Какая ты умнинькая, какая ты миленькая! какое длинное письмо! как оно дельно! благодарствуй, женка. Продолжай, как начала, и я век за тебя буду бога молить. Заключай с поваром какие хочешь условия, только бы не был я принужден, отобедав дома, ужинать в клобе. Каретник мой плут; взял с меня за починку 500 руб., а в один месяц карета моя хоть брось. Это мне наука: не иметь дела с полу-талантами. Фрибелиус или Иохим взяли бы с меня 100 р. [лу] лишних, но за то не надули бы меня. Ради бога, Машу не пачкай ни сливками, ни мазью. Я твоей Уткиной плохо верю. К стати: смотри, не брюхата ли ты, а в таком случае береги себя на первых порах. Верьхом не езди, а кокетничай как-нибудь иначе. Здесь о тебе все отзываются очень благосклонно. Твой Давыдов, говорят, женится на дурнушке. Вчера [761]

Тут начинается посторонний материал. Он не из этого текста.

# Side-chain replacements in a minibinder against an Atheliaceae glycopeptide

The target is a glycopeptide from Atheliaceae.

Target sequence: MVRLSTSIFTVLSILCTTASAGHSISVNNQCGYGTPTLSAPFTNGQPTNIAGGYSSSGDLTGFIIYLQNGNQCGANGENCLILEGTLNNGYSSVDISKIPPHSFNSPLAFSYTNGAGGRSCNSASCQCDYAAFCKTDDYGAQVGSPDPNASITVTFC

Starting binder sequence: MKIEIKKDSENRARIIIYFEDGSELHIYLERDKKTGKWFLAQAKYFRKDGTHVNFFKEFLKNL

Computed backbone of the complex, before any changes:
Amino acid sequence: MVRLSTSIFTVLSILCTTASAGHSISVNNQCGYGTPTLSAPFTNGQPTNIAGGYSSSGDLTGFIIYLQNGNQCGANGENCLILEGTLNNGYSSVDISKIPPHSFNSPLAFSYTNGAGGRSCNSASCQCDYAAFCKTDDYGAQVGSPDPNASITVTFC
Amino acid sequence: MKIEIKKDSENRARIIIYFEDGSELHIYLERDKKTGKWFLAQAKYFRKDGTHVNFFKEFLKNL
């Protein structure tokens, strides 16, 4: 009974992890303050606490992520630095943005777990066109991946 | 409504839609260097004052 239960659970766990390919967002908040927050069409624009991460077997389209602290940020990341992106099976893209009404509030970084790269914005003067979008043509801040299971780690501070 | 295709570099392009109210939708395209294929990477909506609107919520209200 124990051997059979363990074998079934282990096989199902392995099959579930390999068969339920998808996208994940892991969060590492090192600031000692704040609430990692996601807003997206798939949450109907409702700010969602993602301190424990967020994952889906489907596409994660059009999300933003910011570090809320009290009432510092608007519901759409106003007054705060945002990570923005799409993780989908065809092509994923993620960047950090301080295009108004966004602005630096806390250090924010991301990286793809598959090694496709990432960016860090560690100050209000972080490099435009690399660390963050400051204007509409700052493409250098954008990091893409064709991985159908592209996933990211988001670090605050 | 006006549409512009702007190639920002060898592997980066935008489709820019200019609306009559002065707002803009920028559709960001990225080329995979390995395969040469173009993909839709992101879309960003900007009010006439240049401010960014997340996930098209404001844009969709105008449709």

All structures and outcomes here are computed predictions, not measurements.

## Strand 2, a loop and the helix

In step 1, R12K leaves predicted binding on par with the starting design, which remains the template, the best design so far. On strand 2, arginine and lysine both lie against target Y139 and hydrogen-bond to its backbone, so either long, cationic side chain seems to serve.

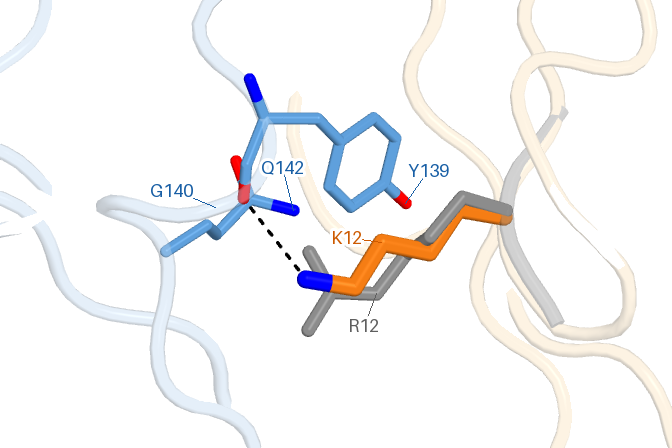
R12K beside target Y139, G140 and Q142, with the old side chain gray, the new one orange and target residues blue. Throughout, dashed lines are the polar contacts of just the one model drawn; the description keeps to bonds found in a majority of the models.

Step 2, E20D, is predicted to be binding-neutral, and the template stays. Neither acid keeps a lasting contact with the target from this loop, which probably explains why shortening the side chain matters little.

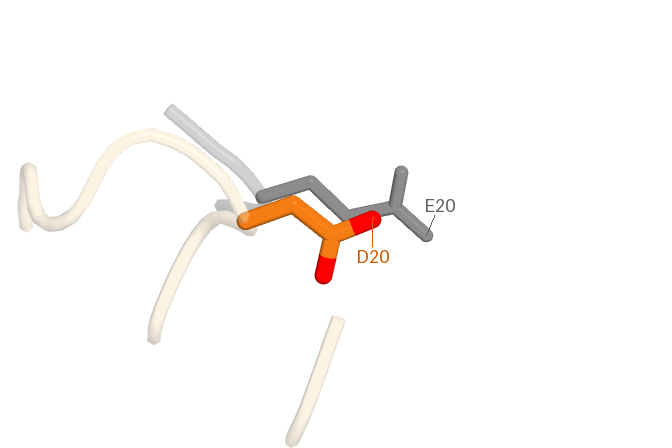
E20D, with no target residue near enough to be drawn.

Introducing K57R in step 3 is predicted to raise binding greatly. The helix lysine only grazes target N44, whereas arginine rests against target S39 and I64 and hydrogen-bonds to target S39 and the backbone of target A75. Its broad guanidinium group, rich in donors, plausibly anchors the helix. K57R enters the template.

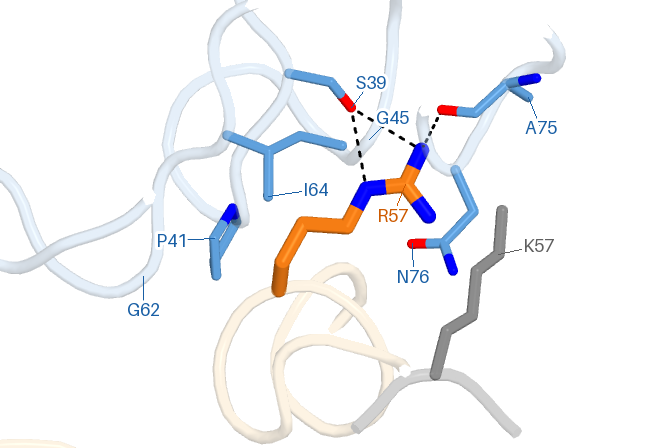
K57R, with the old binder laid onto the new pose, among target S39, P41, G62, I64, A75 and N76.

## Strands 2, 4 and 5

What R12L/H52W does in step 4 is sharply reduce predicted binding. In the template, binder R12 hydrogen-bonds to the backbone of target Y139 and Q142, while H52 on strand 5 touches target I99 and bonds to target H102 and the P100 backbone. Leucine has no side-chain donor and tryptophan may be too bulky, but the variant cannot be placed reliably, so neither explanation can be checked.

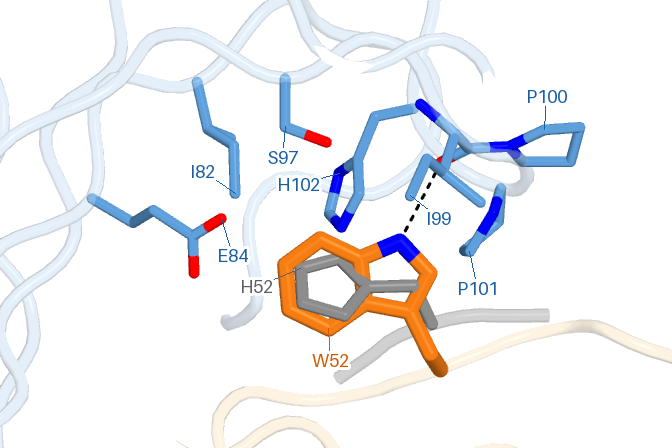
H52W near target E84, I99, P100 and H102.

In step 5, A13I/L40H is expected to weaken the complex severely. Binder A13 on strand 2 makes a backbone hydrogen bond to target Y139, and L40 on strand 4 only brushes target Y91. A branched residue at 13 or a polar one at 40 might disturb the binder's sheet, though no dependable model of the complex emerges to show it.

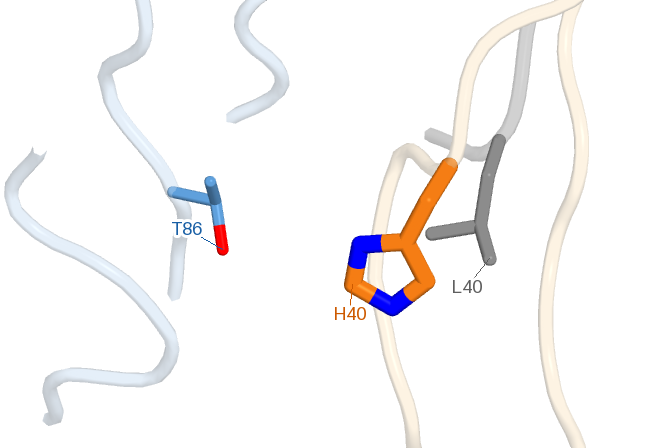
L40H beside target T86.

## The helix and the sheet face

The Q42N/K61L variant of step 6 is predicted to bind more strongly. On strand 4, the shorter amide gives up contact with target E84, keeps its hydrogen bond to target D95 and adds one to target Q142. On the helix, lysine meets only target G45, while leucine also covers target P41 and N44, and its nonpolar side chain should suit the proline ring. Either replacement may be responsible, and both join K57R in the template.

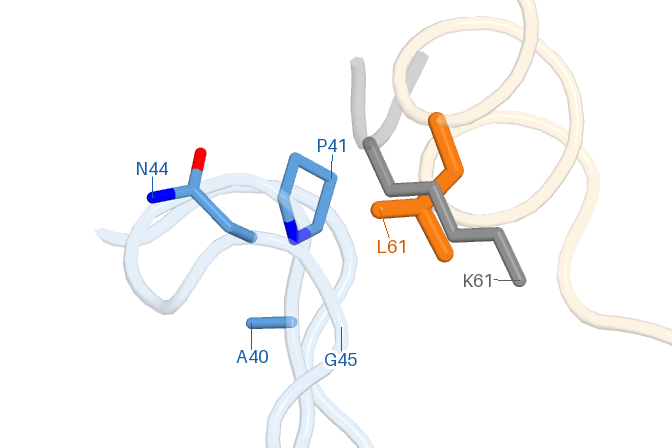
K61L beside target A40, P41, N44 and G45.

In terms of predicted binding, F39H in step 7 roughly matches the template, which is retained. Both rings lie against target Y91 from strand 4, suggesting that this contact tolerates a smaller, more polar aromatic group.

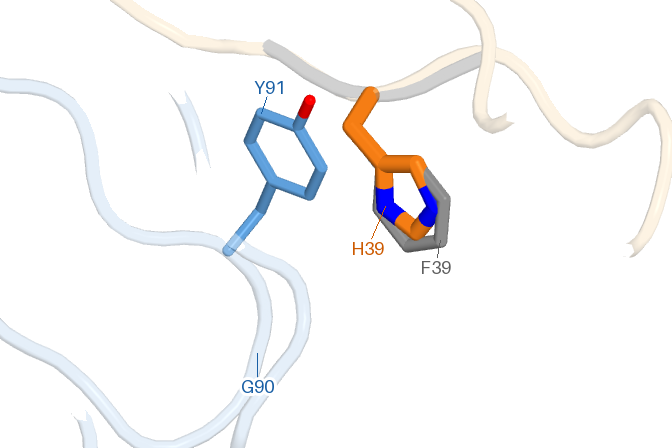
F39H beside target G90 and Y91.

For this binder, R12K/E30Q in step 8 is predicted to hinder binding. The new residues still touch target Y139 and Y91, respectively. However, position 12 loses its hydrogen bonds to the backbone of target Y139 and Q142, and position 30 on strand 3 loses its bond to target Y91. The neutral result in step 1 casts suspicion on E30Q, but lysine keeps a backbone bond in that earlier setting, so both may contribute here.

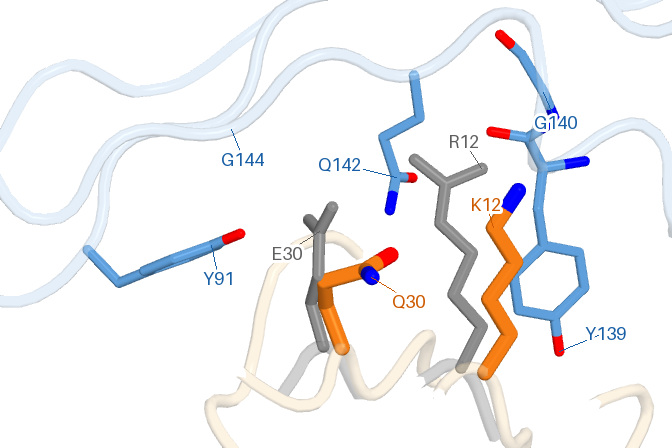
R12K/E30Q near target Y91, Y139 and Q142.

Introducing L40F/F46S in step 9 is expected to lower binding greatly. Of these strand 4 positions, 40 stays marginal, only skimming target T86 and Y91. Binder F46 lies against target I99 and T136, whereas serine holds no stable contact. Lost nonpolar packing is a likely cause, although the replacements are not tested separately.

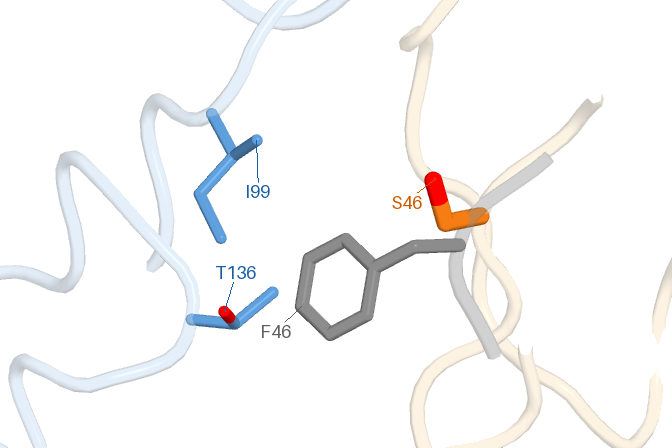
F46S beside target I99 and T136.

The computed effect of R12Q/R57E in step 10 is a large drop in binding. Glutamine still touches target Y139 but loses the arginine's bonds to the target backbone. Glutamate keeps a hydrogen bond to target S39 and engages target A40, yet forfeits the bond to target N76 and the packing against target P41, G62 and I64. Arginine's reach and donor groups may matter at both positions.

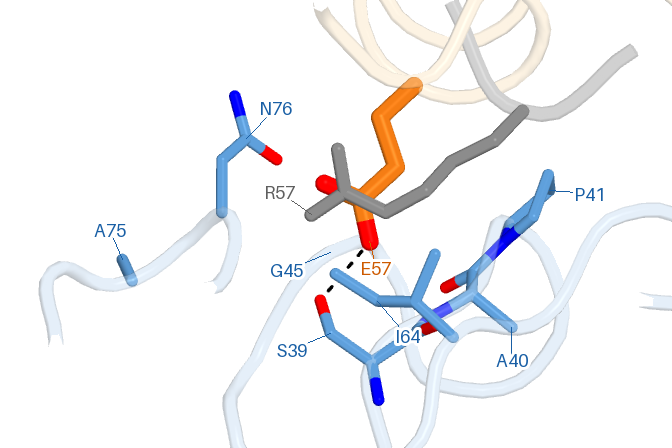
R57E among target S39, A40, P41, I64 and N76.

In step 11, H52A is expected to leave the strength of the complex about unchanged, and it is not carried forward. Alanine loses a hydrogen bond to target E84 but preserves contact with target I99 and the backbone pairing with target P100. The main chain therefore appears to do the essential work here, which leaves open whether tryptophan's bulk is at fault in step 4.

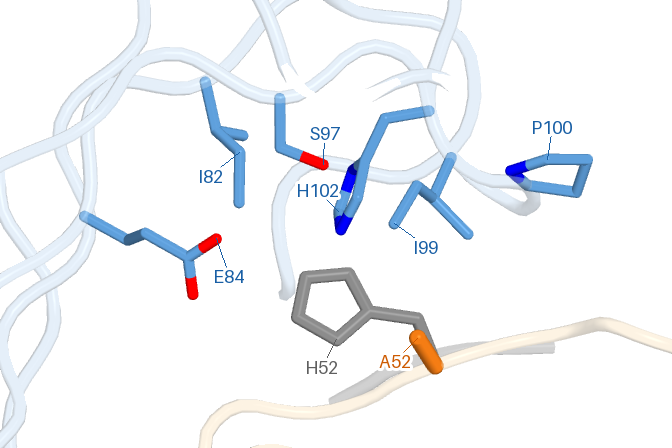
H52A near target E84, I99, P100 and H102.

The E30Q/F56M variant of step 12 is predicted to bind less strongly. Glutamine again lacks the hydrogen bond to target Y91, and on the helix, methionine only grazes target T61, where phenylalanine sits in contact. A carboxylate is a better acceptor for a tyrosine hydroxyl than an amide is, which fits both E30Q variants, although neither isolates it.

рассказали мне анекдот, который тебе сообщаю. В 1831 году, февр.[аля] 18 была свадьба на Никитской в приходе вознесения. Во время церемонии двое молодых людей разговаривали между собою. Один из них нежно утешал другого, несчастного любовника венчаемой девицы. А несчастный любовник, с воздыханием и слезами, надеялся современем забыть безумную страсть etc. etc. etc. [762]. Княжны Вяз[емские] слышали весь разговор и думают, что несчастный любовник был Давыдов. А я так думаю, Петушков или Буянов или паче Сорохтин. Ты как? не правда ли, интересный анекдот? Твое намерение съездить к Плетневу похвально, но соберешься ли ты? съезди, женка, спасибо скажу. Что люди наши? каково с ними ладишь? Вчера был я у Вяземской, у ней отправлялся обоз и я было с ним отправил к тебе письмо, но письмо забыли, а я его тебе препровождаю, чтоб не пропала ни строка пера моего для тебя и для потомства. Нащокин мил до чрезвычайности. У него проявились два новые лица в числе челядинцев. Актер, игравший вторых любовников, ныне разбитый параличем и совершенно одуревший, и монах, перекрест из жидов, обвешенный веригами, представляющий нам в лицах жидовскую синагогу, и рассказывающий нам соблазнительные анекдоты о московских монашинках. Нащокин говорит ему: ходи ко мне всякой день обедать и ужинать, волочись за моею девичьей, но только не сводничай Окулову. Каков отшельник? он смешит меня до упаду, но не понимаю, как можно жить, окруженным такою сволочью. Букли я отослал к Малиновским, они велели звать меня на вечер, но вероятно не поеду. Дела мои принимают вид хороший. Завтра начну хлопотать, и если через неделю не кончу, то оставлю всё на попечение Нащокину, а сам отправлюсь к тебе — мой ангел, милая моя женка. Покаместь прощай, Христос с тобою и с Машей. Видишь ли ты Катерину Ивановну? сердечно ей кланяюсь, и цалую ручку ей и тебе, мой ангел.Важное открытие: Иполит говорит по-французски.
Вчера только успел отправить письмо на почту, получил от тебя целых три. Спасибо, жена. Спасибо и за то, что ложишься рано спать. Нехорошо только, что ты пускаешься в разные кокетства; принимать Пушкина тебе не следовало, во первых, потому что при мне он у нас ни разу не был, а во вторых, хоть я в тебе и уверен, но не должно свету подавать повод к сплетням. В следствии сего деру тебя за ухо и цалую нежно, как будто ни в чем не бывало. Здесь я живу смирно и порядочно; хлопочу по делам, слушаю Нащокина и читаю Mémoires de Diderot [763]
. Был вечор у Вяземской и видел у ней le beau Bézobrazof [764], который так же нежно обошелся со мною, как Александров у Бобринской. Помнишь? Это весьма тронуло мое сердце. Прощай. Кто-то ко мне входит.Фальшивая тревога: Иполит принес мне кофей. Сегодня еду слушать Давыдова, не твоего супиранта, а профессора; но я ни до каких Давыдовых, кроме Дениса, не охотник — а в Московском университете я оглашенный. Мое появление произведет шум и соблазн, а это приятно щекотит мое самолюбие.
Опять тревога — Муханов прислал мне разносчика с пастилою. Прощай. Христос с тобою и с Машею.
Цалую ручку у К.[атерины] Ив.[ановны]. Не забудь же.